══ EXTRACTED ENTRIES ══
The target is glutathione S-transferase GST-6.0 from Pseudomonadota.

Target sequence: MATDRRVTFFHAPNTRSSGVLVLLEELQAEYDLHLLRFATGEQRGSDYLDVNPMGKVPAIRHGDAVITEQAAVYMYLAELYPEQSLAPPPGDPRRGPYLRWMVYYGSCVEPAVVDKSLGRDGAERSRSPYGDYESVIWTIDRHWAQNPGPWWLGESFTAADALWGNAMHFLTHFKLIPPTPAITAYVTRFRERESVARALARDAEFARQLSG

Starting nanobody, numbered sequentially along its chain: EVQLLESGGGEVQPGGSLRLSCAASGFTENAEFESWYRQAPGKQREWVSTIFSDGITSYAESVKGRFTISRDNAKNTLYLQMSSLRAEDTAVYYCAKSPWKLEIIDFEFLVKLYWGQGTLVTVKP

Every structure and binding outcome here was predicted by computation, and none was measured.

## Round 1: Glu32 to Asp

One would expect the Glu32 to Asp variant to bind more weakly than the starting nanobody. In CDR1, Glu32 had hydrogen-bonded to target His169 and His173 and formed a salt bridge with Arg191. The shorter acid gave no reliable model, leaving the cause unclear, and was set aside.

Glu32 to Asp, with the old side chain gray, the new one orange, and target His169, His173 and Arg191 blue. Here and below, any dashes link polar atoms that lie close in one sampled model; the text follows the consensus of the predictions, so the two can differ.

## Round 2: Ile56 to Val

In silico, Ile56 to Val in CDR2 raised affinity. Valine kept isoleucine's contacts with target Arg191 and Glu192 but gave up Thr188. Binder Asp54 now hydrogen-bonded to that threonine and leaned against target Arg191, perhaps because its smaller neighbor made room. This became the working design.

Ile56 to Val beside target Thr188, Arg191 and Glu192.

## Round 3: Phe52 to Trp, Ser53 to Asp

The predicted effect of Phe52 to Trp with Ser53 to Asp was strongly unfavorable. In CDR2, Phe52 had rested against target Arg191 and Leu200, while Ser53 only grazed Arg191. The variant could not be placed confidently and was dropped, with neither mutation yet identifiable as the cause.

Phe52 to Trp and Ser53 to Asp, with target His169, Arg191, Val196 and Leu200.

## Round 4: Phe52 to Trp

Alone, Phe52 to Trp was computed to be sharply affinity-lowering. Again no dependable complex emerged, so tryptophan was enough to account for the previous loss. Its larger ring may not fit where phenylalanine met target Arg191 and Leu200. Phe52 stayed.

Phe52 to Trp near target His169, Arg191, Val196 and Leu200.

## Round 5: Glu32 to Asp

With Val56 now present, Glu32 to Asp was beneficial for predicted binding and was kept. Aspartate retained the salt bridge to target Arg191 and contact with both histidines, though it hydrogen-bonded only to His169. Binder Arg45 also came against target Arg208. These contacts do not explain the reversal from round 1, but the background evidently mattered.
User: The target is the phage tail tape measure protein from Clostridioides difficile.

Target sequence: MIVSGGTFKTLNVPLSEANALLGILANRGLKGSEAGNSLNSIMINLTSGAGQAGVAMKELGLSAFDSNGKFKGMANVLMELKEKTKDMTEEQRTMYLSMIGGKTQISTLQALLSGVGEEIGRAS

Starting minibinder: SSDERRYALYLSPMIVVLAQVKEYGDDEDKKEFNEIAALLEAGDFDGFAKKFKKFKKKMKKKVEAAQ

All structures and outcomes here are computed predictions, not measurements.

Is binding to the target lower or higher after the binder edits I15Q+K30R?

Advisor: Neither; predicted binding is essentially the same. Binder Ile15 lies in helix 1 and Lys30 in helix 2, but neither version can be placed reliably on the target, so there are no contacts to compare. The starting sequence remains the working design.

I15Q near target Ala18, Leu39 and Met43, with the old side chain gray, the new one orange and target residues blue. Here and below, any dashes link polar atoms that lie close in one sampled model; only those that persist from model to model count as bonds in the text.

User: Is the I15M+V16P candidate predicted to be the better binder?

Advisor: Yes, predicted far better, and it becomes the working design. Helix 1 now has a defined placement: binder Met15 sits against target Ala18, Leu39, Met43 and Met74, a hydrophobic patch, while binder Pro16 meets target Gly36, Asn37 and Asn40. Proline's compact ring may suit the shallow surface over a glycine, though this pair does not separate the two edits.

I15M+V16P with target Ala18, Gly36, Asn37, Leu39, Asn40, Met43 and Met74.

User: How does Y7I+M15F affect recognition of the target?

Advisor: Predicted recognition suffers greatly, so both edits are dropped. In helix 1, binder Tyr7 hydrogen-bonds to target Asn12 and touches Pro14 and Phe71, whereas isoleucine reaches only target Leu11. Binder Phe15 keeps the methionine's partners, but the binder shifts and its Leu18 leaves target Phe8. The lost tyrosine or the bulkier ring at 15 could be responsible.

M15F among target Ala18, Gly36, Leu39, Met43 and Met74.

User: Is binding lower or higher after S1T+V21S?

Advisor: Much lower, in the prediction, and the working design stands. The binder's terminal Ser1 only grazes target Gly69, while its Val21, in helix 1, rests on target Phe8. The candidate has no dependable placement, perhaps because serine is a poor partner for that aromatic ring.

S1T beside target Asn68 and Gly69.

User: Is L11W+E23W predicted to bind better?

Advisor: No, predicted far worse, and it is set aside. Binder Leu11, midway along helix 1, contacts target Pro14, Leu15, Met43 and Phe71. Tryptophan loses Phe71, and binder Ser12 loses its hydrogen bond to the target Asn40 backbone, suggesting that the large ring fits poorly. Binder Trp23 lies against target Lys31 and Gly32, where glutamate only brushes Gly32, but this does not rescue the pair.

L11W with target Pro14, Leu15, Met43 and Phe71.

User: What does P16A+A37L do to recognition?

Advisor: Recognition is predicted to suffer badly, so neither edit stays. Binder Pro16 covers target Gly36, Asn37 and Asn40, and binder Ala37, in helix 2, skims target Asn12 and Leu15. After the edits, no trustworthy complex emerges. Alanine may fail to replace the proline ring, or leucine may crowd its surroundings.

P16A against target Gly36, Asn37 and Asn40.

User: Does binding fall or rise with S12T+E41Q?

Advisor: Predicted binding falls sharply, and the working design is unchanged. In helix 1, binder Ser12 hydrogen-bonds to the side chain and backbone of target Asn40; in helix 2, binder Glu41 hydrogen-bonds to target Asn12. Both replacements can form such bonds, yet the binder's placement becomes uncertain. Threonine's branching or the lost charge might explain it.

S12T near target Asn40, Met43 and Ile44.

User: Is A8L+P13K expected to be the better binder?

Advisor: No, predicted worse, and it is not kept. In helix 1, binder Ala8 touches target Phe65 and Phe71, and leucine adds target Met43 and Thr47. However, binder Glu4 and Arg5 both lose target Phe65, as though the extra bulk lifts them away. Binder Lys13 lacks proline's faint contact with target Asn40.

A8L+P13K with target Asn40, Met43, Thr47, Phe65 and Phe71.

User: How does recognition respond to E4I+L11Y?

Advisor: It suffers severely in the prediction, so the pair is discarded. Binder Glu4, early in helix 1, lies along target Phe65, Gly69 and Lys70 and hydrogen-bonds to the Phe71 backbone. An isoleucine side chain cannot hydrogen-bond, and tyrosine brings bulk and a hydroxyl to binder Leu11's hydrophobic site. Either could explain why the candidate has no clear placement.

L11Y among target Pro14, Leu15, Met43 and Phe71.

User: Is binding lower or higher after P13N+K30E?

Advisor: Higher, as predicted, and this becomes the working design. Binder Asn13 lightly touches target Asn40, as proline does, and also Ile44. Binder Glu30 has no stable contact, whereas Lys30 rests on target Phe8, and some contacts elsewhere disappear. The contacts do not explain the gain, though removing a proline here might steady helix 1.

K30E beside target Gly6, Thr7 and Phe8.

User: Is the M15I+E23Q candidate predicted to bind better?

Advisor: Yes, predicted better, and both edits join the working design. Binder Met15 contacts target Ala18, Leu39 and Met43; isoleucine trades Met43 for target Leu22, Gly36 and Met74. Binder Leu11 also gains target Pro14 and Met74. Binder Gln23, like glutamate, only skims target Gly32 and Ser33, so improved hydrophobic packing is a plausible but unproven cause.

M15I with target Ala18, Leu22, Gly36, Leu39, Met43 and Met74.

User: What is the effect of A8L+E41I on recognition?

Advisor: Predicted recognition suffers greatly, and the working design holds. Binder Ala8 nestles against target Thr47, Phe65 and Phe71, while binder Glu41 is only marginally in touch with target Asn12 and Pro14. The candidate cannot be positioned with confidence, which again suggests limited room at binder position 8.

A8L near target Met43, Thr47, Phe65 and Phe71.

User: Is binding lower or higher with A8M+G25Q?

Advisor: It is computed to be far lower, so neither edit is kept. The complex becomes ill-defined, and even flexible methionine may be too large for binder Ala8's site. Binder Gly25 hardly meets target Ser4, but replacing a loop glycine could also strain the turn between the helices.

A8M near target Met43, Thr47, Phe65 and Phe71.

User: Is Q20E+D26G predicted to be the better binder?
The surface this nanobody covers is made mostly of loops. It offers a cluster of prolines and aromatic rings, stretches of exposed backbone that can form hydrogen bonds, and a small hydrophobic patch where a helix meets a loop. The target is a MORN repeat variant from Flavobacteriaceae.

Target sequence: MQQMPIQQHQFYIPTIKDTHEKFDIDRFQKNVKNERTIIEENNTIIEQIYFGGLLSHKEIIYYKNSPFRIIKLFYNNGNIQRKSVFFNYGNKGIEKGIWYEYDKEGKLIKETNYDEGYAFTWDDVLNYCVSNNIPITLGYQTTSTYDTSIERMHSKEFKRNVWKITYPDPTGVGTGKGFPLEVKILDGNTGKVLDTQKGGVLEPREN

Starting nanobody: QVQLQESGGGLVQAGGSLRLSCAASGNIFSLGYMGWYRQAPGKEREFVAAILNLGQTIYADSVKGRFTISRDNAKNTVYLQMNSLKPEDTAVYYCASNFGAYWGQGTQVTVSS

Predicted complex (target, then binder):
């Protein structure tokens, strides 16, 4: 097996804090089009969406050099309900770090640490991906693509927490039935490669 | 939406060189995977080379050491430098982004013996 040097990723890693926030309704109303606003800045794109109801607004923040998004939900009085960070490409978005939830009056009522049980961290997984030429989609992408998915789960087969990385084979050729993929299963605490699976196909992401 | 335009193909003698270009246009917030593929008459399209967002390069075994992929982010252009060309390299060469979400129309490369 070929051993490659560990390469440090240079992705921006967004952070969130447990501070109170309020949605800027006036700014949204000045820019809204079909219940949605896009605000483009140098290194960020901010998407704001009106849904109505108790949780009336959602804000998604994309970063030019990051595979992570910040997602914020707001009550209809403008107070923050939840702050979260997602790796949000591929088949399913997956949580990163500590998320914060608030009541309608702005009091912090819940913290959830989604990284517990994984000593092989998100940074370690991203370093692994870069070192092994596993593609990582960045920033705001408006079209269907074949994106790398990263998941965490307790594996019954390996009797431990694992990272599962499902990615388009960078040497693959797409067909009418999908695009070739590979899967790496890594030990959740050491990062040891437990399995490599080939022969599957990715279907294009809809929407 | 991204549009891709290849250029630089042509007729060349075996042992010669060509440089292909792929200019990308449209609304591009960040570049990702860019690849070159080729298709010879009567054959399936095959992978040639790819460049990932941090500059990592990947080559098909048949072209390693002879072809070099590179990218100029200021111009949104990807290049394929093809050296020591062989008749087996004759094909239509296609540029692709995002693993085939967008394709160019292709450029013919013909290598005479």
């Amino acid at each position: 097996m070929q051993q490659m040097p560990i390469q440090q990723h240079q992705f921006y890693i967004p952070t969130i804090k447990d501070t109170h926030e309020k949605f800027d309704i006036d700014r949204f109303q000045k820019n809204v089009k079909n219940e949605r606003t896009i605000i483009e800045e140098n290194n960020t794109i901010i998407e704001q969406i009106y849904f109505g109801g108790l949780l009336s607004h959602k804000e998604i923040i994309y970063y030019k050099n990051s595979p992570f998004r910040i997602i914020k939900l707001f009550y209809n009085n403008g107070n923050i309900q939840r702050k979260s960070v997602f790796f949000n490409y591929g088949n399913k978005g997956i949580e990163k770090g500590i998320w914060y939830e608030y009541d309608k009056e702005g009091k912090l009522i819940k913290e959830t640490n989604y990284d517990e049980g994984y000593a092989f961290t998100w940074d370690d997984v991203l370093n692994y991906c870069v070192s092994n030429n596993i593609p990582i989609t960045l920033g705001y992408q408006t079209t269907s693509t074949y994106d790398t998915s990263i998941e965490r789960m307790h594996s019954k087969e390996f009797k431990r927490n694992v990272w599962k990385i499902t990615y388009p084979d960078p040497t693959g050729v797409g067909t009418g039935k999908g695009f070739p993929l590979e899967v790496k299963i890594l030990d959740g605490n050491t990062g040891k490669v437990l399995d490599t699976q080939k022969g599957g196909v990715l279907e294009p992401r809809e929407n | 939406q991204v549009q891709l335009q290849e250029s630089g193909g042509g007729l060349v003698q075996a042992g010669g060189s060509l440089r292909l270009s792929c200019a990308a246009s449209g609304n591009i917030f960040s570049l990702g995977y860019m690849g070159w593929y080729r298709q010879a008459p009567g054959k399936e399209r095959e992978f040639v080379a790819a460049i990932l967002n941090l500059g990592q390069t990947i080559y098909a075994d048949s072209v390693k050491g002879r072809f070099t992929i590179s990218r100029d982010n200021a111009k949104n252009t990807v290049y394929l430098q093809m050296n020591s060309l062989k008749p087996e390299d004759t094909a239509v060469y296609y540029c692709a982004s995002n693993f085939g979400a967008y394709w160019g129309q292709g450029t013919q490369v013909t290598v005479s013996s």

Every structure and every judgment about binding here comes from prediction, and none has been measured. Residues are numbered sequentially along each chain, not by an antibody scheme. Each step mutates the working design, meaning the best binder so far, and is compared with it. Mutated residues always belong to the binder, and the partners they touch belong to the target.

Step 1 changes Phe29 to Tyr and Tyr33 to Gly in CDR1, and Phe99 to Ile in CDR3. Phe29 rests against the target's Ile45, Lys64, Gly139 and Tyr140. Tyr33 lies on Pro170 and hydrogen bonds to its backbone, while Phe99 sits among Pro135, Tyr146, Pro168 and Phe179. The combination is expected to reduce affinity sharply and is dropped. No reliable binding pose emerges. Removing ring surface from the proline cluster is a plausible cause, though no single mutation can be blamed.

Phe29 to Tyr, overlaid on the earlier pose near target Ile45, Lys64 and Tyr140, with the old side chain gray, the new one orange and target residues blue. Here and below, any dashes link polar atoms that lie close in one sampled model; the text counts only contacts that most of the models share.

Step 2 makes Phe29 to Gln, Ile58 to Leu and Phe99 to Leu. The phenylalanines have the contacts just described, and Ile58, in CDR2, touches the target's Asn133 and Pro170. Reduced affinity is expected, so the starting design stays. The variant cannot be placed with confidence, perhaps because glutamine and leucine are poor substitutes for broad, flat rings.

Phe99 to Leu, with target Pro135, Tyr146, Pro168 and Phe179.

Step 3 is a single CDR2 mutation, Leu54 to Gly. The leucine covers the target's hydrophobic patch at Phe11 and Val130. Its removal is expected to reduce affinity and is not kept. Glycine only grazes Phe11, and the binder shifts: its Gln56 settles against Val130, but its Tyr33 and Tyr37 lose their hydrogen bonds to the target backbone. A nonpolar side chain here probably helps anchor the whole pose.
═══
Only lines holding the word "sits" belong in the answer; copy all of them from the records.

* _SOLUTION_:
Advisor: Yes, predicted far better, and it becomes the working design. Helix 1 now has a defined placement: binder Met15 sits against target Ala18, Leu39, Met43 and Met74, a hydrophobic patch, while binder Pro16 meets target Gly36, Asn37 and Asn40. Proline's compact ring may suit the shallow surface over a glycine, though this pair does not separate the two edits.
Step 1 changes Phe29 to Tyr and Tyr33 to Gly in CDR1, and Phe99 to Ile in CDR3. Phe29 rests against the target's Ile45, Lys64, Gly139 and Tyr140. Tyr33 lies on Pro170 and hydrogen bonds to its backbone, while Phe99 sits among Pro135, Tyr146, Pro168 and Phe179. The combination is expected to reduce affinity sharply and is dropped. No reliable binding pose emerges. Removing ring surface from the proline cluster is a plausible cause, though no single mutation can be blamed.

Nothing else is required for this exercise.